- [Action item]: Across all the records, filter for lines with the word "predictions" and copy them.

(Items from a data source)
---
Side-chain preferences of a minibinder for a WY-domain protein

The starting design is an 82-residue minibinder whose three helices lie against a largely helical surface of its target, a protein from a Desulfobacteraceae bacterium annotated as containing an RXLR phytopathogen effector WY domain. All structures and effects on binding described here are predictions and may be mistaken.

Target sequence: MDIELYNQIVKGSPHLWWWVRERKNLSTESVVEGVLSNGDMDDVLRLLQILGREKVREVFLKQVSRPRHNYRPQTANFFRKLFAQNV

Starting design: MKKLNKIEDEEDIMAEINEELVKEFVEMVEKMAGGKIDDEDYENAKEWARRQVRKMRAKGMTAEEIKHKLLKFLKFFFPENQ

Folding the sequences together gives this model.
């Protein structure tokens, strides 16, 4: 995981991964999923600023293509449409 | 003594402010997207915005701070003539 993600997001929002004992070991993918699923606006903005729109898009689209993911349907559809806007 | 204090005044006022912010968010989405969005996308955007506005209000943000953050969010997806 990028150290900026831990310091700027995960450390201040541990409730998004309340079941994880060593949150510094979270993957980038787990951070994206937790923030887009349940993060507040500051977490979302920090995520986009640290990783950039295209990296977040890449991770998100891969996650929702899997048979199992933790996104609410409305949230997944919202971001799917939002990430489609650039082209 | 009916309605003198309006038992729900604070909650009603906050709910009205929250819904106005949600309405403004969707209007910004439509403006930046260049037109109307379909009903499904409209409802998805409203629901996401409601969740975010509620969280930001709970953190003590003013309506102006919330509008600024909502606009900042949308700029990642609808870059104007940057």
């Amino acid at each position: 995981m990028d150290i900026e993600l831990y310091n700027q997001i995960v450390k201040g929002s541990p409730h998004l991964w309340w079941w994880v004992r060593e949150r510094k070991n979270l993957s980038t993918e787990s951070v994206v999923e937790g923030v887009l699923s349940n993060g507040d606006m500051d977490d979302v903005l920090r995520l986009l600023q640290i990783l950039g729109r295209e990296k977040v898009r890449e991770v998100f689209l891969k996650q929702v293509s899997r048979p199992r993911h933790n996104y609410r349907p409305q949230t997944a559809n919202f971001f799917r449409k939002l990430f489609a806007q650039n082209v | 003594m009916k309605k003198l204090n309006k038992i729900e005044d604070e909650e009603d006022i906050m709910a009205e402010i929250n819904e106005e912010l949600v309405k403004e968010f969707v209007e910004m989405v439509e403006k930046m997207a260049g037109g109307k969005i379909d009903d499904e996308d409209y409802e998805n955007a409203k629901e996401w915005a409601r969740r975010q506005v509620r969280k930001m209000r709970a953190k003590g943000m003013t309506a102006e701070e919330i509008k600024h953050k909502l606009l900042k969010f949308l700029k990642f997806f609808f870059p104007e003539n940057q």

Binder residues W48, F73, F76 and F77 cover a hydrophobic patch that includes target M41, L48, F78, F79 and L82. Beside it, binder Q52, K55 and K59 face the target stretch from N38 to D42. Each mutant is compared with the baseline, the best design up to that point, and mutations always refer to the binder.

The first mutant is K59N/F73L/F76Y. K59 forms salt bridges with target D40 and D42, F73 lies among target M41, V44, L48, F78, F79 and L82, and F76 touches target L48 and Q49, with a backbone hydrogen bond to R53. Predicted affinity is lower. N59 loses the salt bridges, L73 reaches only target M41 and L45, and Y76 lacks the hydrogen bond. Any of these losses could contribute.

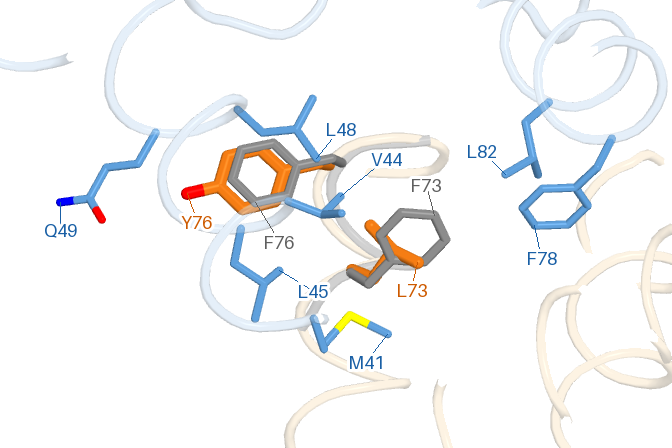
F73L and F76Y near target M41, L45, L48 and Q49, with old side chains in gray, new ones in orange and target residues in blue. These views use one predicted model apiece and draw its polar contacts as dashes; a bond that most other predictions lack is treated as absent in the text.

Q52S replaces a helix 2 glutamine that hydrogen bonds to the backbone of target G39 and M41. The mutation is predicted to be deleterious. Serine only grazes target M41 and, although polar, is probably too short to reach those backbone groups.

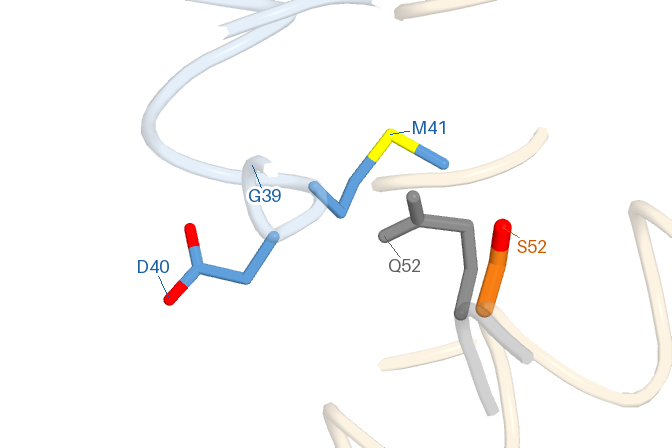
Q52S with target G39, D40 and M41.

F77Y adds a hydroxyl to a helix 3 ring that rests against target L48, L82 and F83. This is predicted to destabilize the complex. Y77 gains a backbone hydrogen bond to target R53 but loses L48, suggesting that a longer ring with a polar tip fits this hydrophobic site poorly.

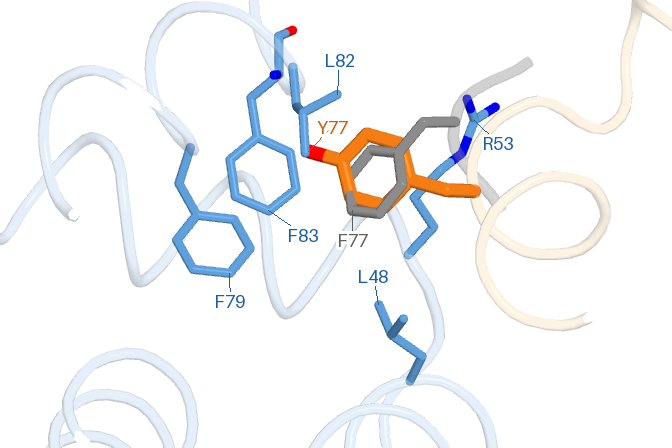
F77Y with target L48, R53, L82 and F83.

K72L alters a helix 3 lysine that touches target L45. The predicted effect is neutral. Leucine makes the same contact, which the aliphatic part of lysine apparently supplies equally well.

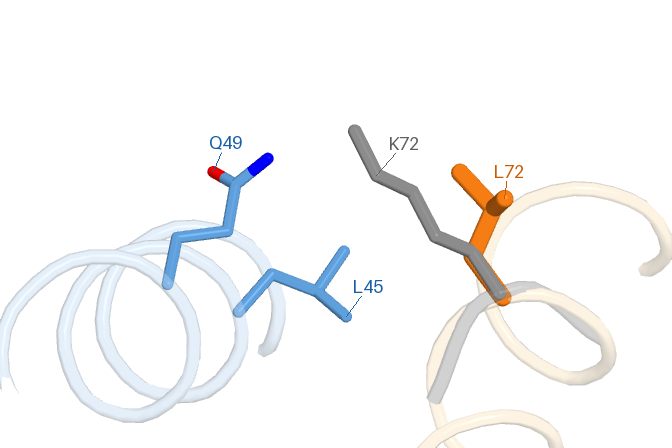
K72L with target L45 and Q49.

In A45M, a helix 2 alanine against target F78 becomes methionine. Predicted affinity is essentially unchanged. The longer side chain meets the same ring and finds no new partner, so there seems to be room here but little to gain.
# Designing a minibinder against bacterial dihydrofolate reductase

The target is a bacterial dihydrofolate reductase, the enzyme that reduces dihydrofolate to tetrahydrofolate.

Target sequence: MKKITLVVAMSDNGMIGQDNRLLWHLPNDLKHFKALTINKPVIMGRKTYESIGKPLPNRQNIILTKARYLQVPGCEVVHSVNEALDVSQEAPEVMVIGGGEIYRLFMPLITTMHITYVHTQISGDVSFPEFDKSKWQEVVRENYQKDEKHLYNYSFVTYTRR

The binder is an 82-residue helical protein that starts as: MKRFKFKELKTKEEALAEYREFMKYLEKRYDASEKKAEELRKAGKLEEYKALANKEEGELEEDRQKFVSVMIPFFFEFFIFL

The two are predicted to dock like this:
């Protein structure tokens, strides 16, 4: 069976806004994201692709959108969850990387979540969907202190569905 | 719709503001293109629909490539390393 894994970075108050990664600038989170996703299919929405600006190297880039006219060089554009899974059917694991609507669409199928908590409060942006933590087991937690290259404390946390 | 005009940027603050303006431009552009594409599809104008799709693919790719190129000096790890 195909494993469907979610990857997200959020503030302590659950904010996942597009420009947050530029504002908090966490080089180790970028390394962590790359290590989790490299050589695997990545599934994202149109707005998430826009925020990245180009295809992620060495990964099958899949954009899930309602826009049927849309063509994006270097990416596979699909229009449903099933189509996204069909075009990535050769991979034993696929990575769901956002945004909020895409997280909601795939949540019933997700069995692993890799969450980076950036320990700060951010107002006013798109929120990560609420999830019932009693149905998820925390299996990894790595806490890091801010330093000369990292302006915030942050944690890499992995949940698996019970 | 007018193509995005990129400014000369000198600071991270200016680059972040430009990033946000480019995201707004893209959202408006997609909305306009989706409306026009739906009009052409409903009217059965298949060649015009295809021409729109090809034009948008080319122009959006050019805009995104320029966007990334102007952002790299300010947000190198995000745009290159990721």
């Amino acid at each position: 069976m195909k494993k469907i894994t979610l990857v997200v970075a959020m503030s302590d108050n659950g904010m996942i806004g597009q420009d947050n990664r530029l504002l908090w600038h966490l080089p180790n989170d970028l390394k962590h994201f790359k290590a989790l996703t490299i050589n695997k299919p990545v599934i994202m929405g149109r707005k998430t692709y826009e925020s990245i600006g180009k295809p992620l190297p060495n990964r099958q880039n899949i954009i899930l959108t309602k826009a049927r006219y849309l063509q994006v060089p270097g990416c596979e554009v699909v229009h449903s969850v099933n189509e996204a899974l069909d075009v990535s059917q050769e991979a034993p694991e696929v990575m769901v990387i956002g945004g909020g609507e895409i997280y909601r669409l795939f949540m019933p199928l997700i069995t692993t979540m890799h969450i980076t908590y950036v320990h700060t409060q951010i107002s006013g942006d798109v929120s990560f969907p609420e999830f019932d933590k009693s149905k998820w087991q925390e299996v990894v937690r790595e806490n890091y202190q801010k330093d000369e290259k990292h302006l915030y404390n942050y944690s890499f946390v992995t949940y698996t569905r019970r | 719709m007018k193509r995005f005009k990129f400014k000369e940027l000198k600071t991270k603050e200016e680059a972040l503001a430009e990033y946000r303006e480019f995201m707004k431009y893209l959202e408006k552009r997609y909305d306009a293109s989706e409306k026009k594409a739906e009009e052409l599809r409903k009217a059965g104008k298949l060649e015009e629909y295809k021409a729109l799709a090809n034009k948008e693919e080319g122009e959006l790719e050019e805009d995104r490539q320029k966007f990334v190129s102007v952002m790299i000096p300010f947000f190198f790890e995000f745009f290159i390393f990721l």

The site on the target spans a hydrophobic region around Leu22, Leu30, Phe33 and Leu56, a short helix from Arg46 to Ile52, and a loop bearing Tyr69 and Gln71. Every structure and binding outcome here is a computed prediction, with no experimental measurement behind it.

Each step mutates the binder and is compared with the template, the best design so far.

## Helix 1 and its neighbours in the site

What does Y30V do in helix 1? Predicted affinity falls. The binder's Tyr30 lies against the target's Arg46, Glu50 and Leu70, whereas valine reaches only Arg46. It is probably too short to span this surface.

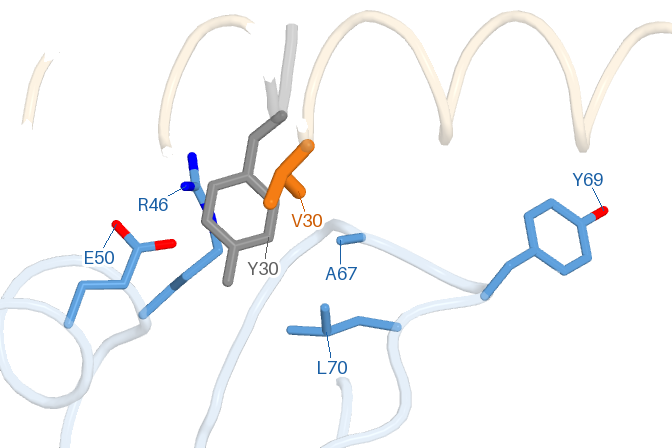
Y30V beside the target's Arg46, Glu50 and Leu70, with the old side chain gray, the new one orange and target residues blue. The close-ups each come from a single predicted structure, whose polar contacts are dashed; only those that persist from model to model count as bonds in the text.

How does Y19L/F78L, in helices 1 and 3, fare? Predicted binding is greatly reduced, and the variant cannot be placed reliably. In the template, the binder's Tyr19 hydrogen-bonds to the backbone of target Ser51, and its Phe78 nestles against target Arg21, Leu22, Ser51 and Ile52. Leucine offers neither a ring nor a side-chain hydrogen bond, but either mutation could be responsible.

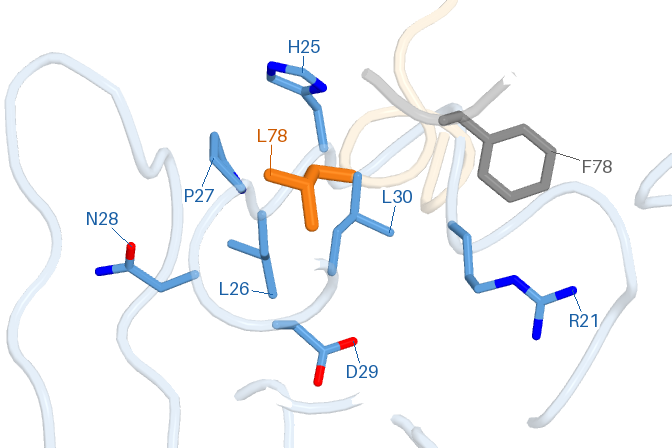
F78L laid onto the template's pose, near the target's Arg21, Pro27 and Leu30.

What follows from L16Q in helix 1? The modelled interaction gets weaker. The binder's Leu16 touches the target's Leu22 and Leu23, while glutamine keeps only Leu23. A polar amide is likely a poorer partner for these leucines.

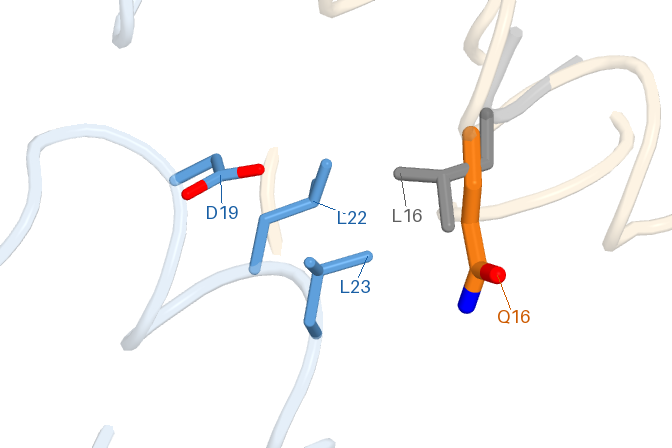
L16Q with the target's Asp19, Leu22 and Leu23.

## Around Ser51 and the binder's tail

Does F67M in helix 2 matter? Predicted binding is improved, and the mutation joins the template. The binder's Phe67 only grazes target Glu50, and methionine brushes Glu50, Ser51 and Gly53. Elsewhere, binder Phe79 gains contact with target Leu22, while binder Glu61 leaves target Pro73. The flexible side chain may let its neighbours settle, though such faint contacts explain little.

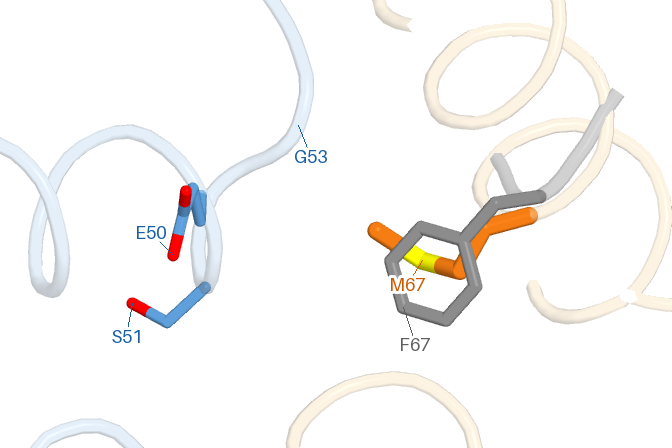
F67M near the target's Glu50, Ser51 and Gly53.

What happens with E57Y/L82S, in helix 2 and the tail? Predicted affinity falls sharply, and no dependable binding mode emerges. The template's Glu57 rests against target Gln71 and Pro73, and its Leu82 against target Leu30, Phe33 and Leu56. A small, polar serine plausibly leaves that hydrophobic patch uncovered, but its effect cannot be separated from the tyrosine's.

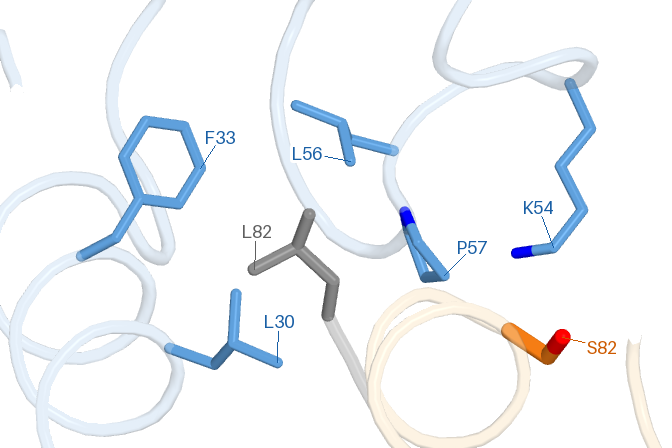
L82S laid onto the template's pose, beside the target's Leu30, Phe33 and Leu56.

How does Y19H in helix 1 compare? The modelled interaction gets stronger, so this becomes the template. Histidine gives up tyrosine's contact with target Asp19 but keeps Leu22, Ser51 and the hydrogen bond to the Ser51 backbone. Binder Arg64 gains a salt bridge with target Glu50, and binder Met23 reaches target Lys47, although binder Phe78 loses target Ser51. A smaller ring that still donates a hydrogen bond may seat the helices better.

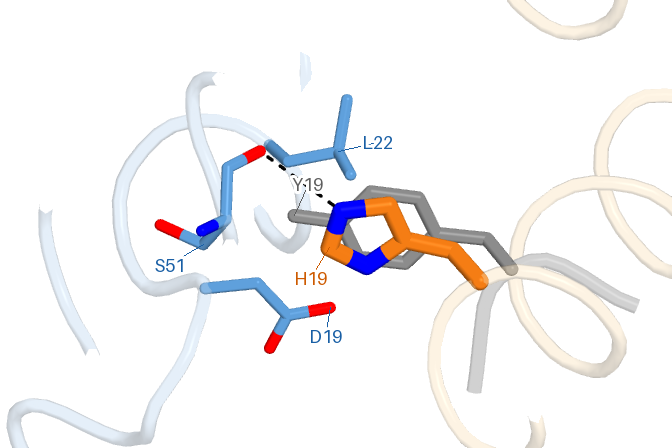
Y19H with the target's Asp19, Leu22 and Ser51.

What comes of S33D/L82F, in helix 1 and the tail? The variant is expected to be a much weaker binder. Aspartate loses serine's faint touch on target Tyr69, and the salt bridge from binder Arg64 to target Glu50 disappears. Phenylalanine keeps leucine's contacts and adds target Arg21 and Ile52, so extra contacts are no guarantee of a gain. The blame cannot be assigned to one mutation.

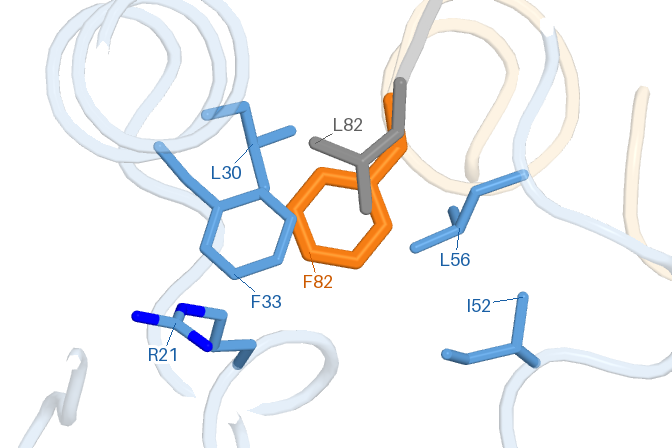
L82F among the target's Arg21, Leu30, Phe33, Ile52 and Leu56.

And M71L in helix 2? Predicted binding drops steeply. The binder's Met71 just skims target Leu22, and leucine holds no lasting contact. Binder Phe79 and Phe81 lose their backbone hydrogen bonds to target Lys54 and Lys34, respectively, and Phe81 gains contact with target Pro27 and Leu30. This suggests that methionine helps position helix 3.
---
- [Completed task]:
The starting design is an 82-residue minibinder whose three helices lie against a largely helical surface of its target, a protein from a Desulfobacteraceae bacterium annotated as containing an RXLR phytopathogen effector WY domain. All structures and effects on binding described here are predictions and may be mistaken.
F73L and F76Y near target M41, L45, L48 and Q49, with old side chains in gray, new ones in orange and target residues in blue. These views use one predicted model apiece and draw its polar contacts as dashes; a bond that most other predictions lack is treated as absent in the text.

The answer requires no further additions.